▸ **Goal of the exercise**:
All lines in the records below from the line with "Researcher: Back at" through the line with "Researcher: Take that" are to be given again exactly, both ends included; the pictures are to be left out.

------ Exercise material

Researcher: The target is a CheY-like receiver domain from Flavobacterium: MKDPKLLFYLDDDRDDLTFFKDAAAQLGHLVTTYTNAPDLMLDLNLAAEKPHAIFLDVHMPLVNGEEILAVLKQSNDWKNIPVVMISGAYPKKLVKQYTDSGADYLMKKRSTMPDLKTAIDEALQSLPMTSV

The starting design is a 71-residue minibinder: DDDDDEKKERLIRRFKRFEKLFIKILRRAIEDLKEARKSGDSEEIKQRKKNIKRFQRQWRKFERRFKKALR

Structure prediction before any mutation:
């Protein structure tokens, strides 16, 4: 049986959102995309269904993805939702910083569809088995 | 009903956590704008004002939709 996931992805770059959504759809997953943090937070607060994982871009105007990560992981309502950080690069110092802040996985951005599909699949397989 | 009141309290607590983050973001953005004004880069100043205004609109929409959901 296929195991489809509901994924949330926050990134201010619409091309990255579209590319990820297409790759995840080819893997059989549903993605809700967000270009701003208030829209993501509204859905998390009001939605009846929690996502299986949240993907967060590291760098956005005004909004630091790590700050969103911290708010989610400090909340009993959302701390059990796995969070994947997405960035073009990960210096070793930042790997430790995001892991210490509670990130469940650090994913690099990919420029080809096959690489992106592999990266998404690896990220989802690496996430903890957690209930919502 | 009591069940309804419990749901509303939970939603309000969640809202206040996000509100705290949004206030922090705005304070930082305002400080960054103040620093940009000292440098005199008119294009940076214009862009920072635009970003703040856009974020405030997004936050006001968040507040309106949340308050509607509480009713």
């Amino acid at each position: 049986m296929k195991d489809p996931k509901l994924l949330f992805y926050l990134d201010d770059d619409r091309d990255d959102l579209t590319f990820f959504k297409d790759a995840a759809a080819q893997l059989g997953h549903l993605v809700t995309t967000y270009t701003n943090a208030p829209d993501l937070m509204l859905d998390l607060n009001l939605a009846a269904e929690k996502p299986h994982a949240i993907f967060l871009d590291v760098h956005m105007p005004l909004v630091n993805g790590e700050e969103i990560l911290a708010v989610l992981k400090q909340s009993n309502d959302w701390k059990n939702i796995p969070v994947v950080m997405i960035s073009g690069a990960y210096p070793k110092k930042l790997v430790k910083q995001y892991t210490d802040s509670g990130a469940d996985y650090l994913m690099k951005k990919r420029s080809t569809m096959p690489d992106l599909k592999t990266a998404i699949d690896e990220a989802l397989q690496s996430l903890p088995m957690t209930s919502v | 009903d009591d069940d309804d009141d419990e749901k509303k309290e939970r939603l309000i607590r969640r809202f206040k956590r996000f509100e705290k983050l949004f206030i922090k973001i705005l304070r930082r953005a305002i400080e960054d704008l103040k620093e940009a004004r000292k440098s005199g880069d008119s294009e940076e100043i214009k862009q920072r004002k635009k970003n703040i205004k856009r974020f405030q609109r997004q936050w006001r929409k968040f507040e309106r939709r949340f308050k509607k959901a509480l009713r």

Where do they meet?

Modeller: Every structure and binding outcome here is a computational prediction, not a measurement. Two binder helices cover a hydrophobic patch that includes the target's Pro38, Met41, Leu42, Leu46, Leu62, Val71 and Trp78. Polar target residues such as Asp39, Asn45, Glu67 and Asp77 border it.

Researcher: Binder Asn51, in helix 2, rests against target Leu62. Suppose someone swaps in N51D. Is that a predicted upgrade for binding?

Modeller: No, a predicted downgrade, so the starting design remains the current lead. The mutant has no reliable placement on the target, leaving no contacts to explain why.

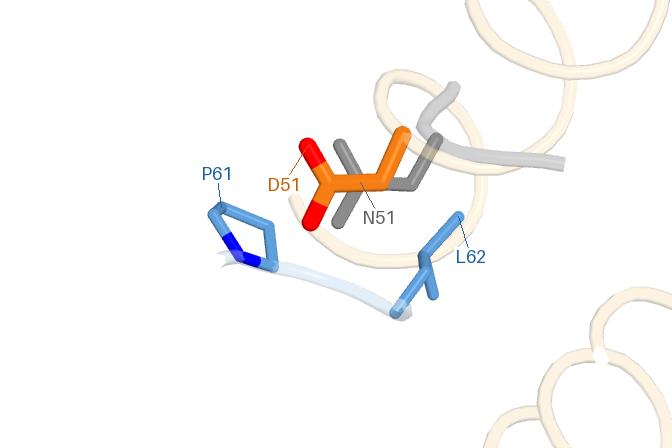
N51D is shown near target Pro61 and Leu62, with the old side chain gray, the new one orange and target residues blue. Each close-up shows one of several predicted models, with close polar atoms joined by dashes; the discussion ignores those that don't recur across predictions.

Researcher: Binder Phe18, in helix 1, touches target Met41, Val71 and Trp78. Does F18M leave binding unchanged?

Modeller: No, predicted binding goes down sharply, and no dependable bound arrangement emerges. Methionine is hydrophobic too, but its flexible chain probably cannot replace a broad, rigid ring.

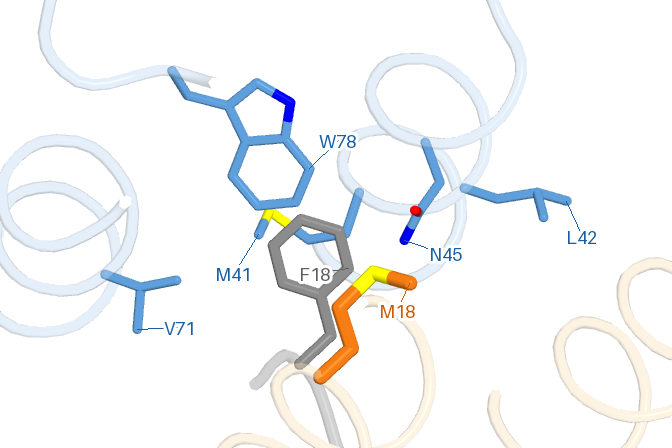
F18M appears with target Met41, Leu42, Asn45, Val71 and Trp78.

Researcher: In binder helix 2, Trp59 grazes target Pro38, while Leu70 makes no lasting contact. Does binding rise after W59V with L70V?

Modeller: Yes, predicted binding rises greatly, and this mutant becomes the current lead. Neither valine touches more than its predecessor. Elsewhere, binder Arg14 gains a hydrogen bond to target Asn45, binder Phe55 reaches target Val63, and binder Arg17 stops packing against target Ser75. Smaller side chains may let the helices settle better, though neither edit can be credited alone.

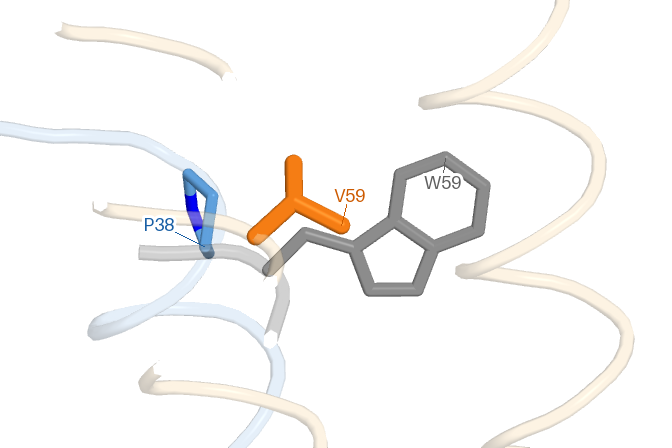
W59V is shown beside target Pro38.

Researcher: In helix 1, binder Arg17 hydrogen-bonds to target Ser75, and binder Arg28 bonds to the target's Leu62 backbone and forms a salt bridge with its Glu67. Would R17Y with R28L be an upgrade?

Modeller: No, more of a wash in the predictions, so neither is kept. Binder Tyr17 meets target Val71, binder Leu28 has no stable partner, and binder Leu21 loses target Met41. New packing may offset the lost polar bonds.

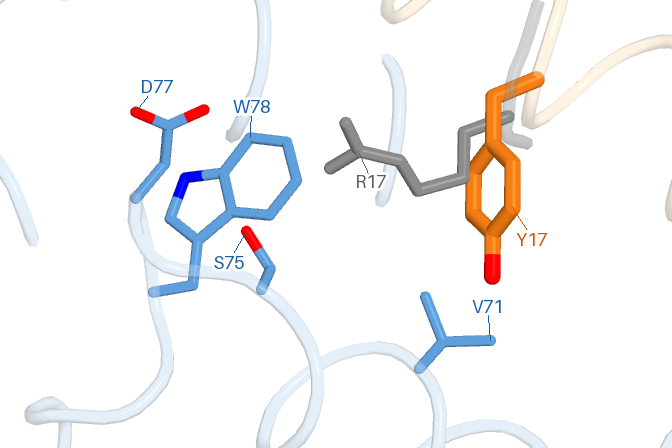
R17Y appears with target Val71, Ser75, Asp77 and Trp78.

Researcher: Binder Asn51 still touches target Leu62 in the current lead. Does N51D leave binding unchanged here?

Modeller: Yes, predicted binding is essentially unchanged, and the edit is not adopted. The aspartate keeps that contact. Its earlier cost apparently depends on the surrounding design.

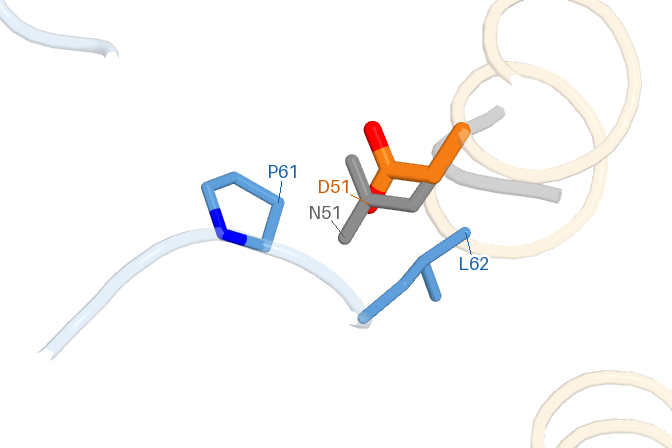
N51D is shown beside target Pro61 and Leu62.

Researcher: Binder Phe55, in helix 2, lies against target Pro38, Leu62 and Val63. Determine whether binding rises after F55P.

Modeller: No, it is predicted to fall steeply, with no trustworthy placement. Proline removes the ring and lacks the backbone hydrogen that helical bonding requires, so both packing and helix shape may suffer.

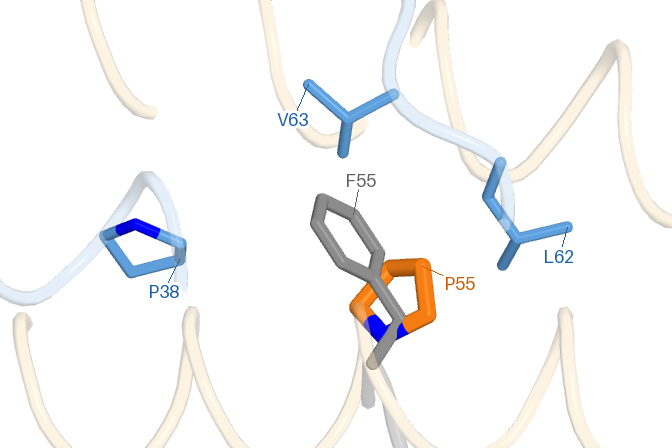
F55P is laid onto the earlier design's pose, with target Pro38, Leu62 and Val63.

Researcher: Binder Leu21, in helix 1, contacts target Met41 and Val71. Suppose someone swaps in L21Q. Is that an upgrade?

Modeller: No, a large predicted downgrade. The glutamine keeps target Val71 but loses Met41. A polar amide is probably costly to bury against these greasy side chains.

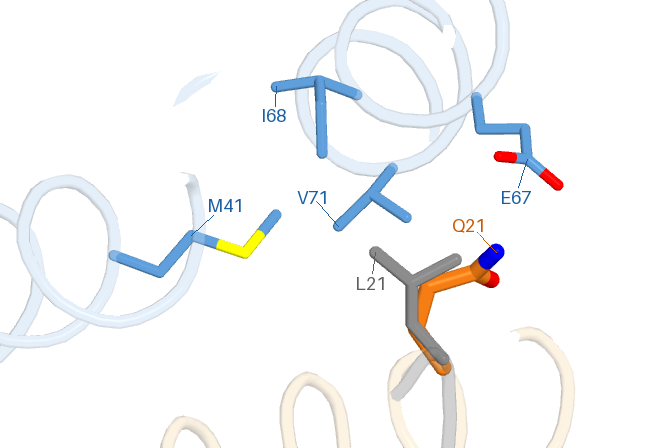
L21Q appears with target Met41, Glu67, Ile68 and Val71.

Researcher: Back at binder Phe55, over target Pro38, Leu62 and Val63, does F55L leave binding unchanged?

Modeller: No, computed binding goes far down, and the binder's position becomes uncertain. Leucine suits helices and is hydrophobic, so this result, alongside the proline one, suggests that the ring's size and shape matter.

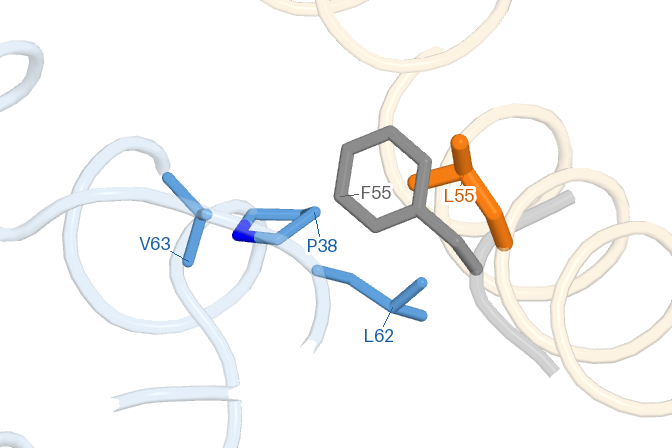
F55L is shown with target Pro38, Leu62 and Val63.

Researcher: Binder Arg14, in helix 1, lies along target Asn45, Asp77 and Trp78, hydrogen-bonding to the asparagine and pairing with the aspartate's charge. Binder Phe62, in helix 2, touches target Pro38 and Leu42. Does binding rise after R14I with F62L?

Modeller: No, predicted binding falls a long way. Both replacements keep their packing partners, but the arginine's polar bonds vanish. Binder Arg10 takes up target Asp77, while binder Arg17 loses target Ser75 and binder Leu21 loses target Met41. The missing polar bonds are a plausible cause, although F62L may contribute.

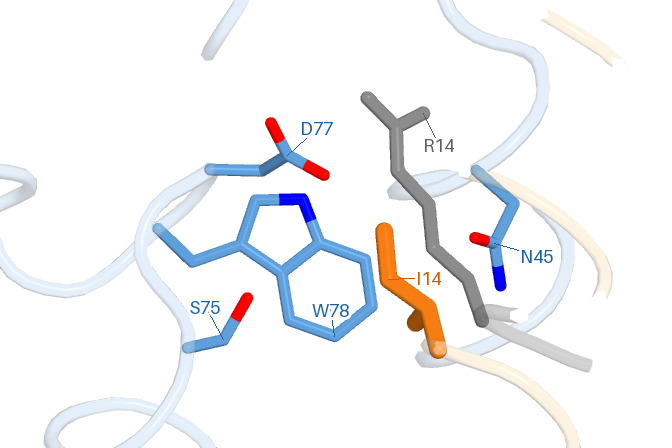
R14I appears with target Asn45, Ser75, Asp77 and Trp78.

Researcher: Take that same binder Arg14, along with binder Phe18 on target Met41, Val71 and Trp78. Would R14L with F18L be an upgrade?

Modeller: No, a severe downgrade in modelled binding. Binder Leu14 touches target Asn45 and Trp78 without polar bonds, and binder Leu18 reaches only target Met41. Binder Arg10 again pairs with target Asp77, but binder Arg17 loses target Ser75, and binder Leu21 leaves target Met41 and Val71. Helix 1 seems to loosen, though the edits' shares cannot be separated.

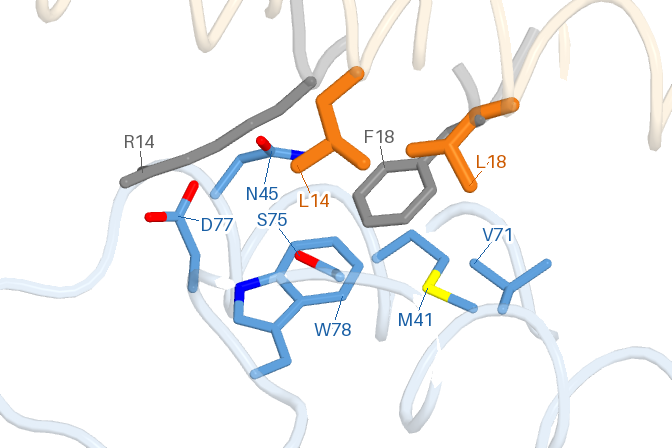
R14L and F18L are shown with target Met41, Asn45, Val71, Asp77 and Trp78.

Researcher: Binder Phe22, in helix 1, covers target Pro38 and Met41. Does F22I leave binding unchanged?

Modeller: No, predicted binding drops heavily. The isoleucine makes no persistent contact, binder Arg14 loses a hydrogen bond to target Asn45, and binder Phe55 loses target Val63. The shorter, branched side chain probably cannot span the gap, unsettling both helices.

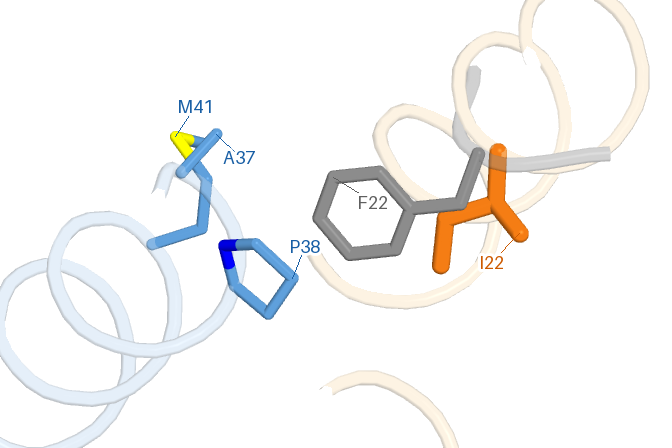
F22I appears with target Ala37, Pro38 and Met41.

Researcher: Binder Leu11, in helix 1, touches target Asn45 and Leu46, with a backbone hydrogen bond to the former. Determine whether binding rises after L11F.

------------
------ Exercise material

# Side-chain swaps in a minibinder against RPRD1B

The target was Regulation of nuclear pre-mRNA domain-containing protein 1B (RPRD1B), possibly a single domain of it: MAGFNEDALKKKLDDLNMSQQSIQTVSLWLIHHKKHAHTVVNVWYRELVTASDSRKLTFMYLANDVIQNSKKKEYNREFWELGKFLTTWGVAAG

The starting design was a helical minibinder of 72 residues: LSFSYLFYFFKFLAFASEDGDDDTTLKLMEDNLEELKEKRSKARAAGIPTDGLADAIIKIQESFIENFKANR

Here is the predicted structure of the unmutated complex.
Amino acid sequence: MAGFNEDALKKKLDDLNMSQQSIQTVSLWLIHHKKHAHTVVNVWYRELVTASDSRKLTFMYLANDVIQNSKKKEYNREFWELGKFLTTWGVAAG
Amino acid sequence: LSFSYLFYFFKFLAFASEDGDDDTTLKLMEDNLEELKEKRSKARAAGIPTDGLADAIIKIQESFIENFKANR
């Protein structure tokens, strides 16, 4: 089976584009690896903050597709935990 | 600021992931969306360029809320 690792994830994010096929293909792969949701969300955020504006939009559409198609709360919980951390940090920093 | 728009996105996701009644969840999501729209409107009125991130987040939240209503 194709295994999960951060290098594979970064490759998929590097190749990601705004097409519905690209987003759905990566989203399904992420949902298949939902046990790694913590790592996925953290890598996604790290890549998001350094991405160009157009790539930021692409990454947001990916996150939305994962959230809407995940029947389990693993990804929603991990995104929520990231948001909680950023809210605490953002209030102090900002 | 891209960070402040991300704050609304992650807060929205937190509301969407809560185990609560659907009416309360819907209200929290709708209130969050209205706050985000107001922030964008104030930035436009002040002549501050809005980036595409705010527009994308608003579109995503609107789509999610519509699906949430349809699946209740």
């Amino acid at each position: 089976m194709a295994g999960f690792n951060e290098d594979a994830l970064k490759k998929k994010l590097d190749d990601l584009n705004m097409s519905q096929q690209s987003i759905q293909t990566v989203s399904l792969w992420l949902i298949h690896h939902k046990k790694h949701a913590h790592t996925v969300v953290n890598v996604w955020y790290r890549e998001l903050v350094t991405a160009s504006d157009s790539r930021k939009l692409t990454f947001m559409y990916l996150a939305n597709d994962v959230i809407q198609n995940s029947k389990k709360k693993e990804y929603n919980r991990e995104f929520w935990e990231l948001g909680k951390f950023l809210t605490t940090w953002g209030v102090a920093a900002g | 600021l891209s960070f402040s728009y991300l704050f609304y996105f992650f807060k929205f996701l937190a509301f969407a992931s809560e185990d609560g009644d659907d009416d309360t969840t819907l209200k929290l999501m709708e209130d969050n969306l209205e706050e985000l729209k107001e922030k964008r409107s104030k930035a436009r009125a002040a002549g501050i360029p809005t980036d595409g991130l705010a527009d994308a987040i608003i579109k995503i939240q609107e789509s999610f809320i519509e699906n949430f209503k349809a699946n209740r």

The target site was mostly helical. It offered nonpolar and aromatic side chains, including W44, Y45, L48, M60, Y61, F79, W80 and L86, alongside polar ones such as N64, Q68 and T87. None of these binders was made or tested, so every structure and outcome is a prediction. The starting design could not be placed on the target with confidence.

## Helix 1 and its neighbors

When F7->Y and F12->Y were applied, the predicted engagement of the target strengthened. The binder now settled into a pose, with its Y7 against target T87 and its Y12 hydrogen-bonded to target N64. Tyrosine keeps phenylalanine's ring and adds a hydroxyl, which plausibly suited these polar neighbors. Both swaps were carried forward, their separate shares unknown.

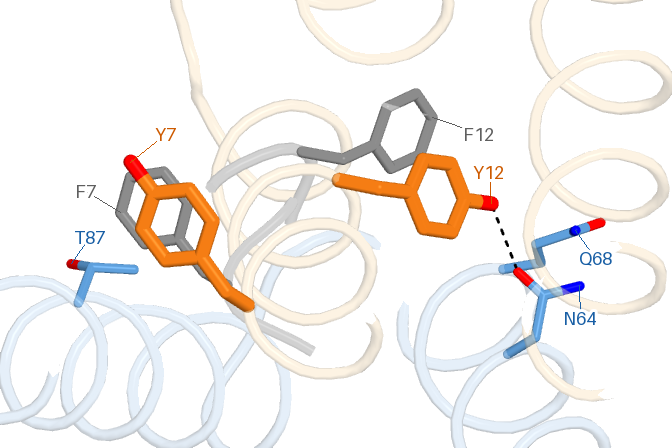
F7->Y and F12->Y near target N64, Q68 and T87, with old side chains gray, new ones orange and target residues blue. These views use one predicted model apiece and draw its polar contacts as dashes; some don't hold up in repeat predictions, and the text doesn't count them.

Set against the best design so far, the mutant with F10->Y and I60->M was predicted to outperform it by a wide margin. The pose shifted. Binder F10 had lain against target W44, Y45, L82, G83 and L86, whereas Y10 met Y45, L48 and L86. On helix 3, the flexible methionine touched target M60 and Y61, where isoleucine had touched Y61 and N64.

------------

▸ **Your response**:
Researcher: Back at binder Phe55, over target Pro38, Leu62 and Val63, does F55L leave binding unchanged?

Modeller: No, computed binding goes far down, and the binder's position becomes uncertain. Leucine suits helices and is hydrophobic, so this result, alongside the proline one, suggests that the ring's size and shape matter.

F55L is shown with target Pro38, Leu62 and Val63.

Researcher: Binder Arg14, in helix 1, lies along target Asn45, Asp77 and Trp78, hydrogen-bonding to the asparagine and pairing with the aspartate's charge. Binder Phe62, in helix 2, touches target Pro38 and Leu42. Does binding rise after R14I with F62L?

Modeller: No, predicted binding falls a long way. Both replacements keep their packing partners, but the arginine's polar bonds vanish. Binder Arg10 takes up target Asp77, while binder Arg17 loses target Ser75 and binder Leu21 loses target Met41. The missing polar bonds are a plausible cause, although F62L may contribute.

R14I appears with target Asn45, Ser75, Asp77 and Trp78.

Researcher: Take that same binder Arg14, along with binder Phe18 on target Met41, Val71 and Trp78. Would R14L with F18L be an upgrade?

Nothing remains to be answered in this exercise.